La clase política esta acostumbrada al enriquecimiento personal desde el ejercicio del poder, los gobernantes ven con normalidad el acceso al poder para acumular riqueza y hacer que crezca su patrimonio personal. Sus grandes ambiciones consisten en corromper empresarios para otorgarles jugosos negocios a cambio de favores.

Por fortuna, las sociedades no pueden ni deben acostumbrarse a los abusos ni de la élite empresarial ni de la élite política. No es normal el despilfarro del dinero público, no es aceptable las disculpas, las exoneraciones a bote pronto para frenar el manejo de crisis de un gobierno, ni las renuncias como solución a una clase política que no entiende que no entiende. Aunque también la indignación resulta insuficiente.

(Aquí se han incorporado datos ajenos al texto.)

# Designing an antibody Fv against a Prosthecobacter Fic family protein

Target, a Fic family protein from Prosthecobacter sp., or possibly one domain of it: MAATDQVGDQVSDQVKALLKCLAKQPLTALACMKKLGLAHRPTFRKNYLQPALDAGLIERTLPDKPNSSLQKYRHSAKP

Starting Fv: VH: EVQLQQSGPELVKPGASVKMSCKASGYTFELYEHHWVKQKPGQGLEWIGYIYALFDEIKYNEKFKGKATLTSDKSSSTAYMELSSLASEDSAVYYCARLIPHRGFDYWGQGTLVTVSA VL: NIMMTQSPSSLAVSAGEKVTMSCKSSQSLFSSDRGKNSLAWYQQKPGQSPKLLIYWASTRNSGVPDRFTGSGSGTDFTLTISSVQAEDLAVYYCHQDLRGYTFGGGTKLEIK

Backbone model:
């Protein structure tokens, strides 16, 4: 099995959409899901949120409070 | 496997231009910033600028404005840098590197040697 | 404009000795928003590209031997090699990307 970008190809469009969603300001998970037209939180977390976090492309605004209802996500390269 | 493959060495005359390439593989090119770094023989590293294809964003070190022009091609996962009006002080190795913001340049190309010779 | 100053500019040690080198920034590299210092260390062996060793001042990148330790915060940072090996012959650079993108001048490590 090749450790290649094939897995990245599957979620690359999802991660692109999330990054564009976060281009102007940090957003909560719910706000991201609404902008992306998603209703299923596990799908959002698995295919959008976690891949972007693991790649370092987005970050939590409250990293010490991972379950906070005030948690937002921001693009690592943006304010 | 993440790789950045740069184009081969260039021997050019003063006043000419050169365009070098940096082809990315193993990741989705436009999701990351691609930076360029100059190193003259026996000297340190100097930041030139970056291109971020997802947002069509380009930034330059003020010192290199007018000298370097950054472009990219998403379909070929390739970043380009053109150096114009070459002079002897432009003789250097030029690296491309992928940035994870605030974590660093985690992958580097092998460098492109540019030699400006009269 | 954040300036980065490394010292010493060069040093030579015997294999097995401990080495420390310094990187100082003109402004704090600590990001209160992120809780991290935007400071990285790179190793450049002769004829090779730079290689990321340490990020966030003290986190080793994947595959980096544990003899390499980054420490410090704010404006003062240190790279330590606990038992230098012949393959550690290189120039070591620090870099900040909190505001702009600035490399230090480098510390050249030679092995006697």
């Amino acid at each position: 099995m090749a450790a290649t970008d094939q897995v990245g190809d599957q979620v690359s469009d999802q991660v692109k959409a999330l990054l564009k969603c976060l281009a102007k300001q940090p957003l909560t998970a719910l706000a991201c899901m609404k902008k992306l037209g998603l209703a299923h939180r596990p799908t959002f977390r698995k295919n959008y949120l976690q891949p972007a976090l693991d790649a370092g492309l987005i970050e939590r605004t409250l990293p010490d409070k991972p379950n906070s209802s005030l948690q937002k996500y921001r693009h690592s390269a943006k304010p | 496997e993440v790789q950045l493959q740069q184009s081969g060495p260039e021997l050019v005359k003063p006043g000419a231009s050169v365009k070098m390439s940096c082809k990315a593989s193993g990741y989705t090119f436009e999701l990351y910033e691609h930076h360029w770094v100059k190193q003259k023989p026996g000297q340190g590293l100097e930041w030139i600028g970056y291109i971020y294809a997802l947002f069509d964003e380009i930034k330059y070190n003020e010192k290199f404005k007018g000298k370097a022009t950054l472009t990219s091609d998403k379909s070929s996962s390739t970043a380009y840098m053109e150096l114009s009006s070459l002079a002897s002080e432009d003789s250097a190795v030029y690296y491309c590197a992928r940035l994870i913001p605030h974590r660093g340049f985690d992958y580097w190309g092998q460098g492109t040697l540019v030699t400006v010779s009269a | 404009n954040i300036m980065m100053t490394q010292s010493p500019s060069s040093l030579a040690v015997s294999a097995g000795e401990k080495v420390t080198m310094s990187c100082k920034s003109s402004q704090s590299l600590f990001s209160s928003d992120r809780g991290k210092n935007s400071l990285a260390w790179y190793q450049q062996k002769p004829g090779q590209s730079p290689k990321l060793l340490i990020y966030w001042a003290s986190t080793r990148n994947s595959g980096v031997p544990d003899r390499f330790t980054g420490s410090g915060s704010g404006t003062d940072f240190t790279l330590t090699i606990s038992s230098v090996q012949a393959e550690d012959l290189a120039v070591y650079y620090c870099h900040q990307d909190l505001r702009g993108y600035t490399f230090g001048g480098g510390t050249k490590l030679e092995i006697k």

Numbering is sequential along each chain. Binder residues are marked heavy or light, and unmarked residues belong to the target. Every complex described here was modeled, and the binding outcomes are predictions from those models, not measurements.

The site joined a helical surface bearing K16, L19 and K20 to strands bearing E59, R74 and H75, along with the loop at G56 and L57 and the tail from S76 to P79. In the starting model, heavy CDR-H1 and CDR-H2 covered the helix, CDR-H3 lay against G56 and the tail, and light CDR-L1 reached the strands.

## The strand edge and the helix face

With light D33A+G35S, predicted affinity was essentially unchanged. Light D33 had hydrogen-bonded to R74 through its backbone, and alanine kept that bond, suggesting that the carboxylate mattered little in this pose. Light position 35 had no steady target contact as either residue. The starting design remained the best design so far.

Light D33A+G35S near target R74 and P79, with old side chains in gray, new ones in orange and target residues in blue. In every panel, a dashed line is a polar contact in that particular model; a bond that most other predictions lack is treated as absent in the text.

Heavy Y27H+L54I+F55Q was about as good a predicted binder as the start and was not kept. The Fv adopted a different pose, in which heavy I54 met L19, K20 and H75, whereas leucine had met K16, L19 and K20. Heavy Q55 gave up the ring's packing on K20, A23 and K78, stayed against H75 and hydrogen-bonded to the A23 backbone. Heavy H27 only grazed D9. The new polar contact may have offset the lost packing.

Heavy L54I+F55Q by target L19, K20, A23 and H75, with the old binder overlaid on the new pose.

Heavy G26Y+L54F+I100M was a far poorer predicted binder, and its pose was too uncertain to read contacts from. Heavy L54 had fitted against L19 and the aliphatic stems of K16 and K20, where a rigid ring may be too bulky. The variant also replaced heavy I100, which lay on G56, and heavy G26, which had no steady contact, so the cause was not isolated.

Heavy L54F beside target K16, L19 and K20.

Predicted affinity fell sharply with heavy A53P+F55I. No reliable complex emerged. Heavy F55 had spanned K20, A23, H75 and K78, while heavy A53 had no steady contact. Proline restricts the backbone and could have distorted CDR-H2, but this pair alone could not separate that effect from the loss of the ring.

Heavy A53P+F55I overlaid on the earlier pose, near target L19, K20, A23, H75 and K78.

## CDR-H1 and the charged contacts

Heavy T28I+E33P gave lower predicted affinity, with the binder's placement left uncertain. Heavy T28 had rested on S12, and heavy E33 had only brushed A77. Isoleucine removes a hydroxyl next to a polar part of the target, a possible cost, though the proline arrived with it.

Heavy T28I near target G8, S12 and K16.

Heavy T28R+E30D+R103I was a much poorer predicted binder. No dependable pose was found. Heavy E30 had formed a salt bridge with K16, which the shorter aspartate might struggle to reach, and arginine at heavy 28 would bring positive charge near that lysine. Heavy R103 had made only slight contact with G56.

El escándalo de OHL respecto de generar sobreprecios a su obra pública, que habrían derivado en un incremento por encima del 100 por ciento de la oferta económica inicial, pone de manifiesto el mayor escándalo público y debiera ser por tanto una profunda crisis política, para el gobierno en turno y quienes antes se encargaron de otorgar contratos millonarios al consorcio español, en medio de la sospecha corruptora.

Hemos repetido hasta el cansancio, que una consigna pendiente es la impunidad como una herramienta necesaria para abatir los agravios de la clase política del país, pero en cada palmo que escandaliza la actuación de los gobernantes, merma con severidad a la credibilidad de las instituciones.

En la medida en que sigan existiendo gobernantes y empresarios corruptos, será insuficiente todo entramado legal que se ocupe de transparentar el ejercicio del gasto público, su enriquecimiento patrimonial o bien su manifestación de conflictos de interés, pues siempre encontrarán resquicios para obtener beneficios personales o de grupo al margen de la ley o fuera de ella, mediante instituciones que solapen o simulen acciones sancionadoras. El hartazgo social parece haber llegado al límite, y deberá ser clave para no perder el asombro y no aceptar como normal algo reprochable y punible.